Uno, en medio de su sociedad y de su lengua, está cansado de entender -entender es tomar partido, decidir de qué lado del sentido te pones-, de tanta información -que trivializa, deshumaniza, rebaja, esconde, roba...-, de tener la obligación de responder -si no sabes el idioma basta un gesto amistoso, pero si lo sabes tienes que pararte y salir de ti, adaptarte y perderte, señalar y desensoñarte, afirmarte y contribuir-, de ser rehén de los que se interesan por ti en lugar de ser sólo, y qué placer, parte del flujo, una onda en la superficie de los seres.

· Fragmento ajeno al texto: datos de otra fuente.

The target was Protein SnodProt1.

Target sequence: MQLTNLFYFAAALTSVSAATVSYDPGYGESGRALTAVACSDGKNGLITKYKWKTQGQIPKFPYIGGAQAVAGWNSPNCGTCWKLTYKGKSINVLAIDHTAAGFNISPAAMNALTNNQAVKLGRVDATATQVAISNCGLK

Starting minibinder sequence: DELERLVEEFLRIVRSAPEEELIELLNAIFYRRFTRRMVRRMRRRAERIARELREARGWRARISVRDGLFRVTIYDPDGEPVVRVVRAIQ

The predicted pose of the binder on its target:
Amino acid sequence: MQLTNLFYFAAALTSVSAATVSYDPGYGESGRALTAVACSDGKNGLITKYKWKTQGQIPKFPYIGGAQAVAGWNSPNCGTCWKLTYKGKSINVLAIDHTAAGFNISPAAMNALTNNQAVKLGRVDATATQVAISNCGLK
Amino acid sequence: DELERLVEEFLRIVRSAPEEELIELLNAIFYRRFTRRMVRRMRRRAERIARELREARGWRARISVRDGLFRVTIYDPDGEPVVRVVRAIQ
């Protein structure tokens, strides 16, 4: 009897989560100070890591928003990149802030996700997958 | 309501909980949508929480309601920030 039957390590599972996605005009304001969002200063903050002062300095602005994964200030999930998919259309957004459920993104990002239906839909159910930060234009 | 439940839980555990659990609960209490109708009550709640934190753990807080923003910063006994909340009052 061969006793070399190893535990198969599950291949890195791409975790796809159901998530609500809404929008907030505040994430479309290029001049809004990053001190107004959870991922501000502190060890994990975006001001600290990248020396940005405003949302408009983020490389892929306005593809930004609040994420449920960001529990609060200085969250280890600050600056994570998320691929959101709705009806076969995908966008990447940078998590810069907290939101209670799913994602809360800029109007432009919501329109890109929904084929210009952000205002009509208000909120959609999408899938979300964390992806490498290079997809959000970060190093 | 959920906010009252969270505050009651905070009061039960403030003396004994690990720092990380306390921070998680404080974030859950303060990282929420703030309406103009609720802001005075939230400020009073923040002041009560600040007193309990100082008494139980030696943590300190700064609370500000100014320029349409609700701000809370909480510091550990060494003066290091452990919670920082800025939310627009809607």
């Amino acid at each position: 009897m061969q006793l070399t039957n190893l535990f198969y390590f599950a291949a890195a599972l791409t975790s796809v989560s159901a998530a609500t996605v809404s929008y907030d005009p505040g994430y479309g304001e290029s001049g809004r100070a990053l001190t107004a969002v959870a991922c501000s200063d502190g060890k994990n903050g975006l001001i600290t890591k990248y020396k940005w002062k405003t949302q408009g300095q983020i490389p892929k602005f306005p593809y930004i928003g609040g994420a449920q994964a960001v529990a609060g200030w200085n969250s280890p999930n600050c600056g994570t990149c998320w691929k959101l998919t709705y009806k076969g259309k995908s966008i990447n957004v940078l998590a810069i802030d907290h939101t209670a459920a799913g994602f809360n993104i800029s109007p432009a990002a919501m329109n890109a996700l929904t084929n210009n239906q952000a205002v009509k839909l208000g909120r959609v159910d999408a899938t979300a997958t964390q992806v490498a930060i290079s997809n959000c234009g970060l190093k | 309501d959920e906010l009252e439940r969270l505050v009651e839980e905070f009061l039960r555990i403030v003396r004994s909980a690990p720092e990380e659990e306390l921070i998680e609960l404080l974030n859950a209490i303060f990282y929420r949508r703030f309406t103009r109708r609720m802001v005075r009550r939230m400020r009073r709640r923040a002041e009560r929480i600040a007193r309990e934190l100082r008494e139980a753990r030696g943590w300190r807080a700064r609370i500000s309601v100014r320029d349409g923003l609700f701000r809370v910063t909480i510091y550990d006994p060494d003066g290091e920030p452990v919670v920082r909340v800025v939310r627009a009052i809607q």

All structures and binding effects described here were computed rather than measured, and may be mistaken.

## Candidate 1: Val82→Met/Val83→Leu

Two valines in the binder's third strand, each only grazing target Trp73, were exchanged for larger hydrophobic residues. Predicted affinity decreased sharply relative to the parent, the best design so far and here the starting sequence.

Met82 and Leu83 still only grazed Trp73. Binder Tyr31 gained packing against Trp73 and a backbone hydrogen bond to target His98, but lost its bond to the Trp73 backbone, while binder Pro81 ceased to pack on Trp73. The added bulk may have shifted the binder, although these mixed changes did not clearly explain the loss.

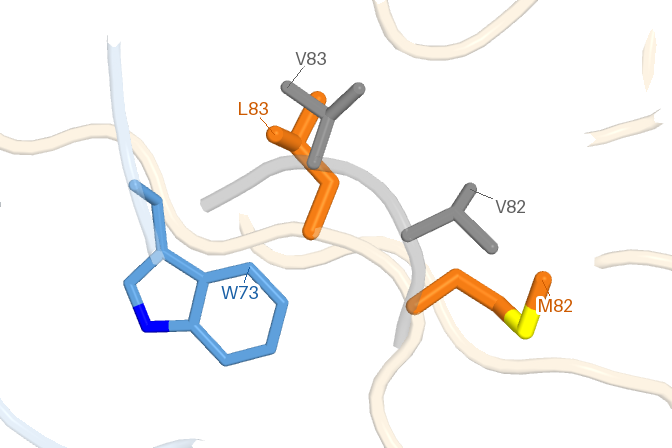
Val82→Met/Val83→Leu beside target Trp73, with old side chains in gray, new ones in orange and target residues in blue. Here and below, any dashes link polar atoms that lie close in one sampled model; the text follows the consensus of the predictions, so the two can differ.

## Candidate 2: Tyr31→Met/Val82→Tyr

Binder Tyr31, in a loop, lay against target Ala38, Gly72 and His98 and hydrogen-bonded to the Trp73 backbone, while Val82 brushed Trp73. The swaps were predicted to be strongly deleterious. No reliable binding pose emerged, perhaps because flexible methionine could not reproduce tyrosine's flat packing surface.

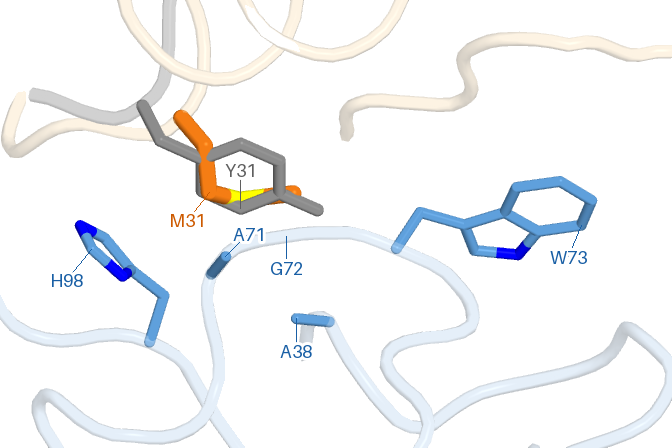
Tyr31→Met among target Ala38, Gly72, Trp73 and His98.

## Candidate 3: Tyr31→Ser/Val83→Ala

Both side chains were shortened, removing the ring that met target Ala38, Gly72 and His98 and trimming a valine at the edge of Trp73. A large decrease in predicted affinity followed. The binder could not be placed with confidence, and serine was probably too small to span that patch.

Descansar de tanta frase hilvanada con banalidades a cambio, sí, de no poder hablar con ciertas gentes que podrían enriquecerme muchísimo. (¿Y es que no soy ya demasiado rico, es que no se trataba de desembarazarse de lo acumulado para nada, de merecerse el don de que la pobreza regrese a uno?). No es falta de respeto sino necesidad de no estar: si no puedo ser invisible, al menos puedo ser inaudible, insonoro, sordo y mudo a las tiranías de la atención. Apagar los comentarios para concentrarse en la música, en los movimientos, en la combinación de colores y desplazamientos, en el argumento de los estímulos averbales: borrar cualquier rastro de explicación -la palabra devorando a la palabra- a favor del espectáculo, o no tanto de éste como de la deliciosa incógnita del espectador en la oscuridad de una sala de cine. Cuando viajo me defiendo, literalmente, con lo poco que voy aprendiendo sin querer de las lenguas locales: sintagmas sueltos que lanzo como botes de humo para poder escapar sin que nadie lo note. El peso de lo que comprendo ya le ha arruinado demasiados días a mi vida.

Es o acaba de haber sido tiempo de viajes para muchos. Tiempo de guías, vocabularios comprimidos, consejos, itinerarios prefijados. Como Barthes y Canetti, quizás deberíamos viajar arrojando todo eso a la basura. Viajar desnudos y con la expresa voluntad de no entender sino aquello que quiera entender el cuerpo. ¡Ánimo!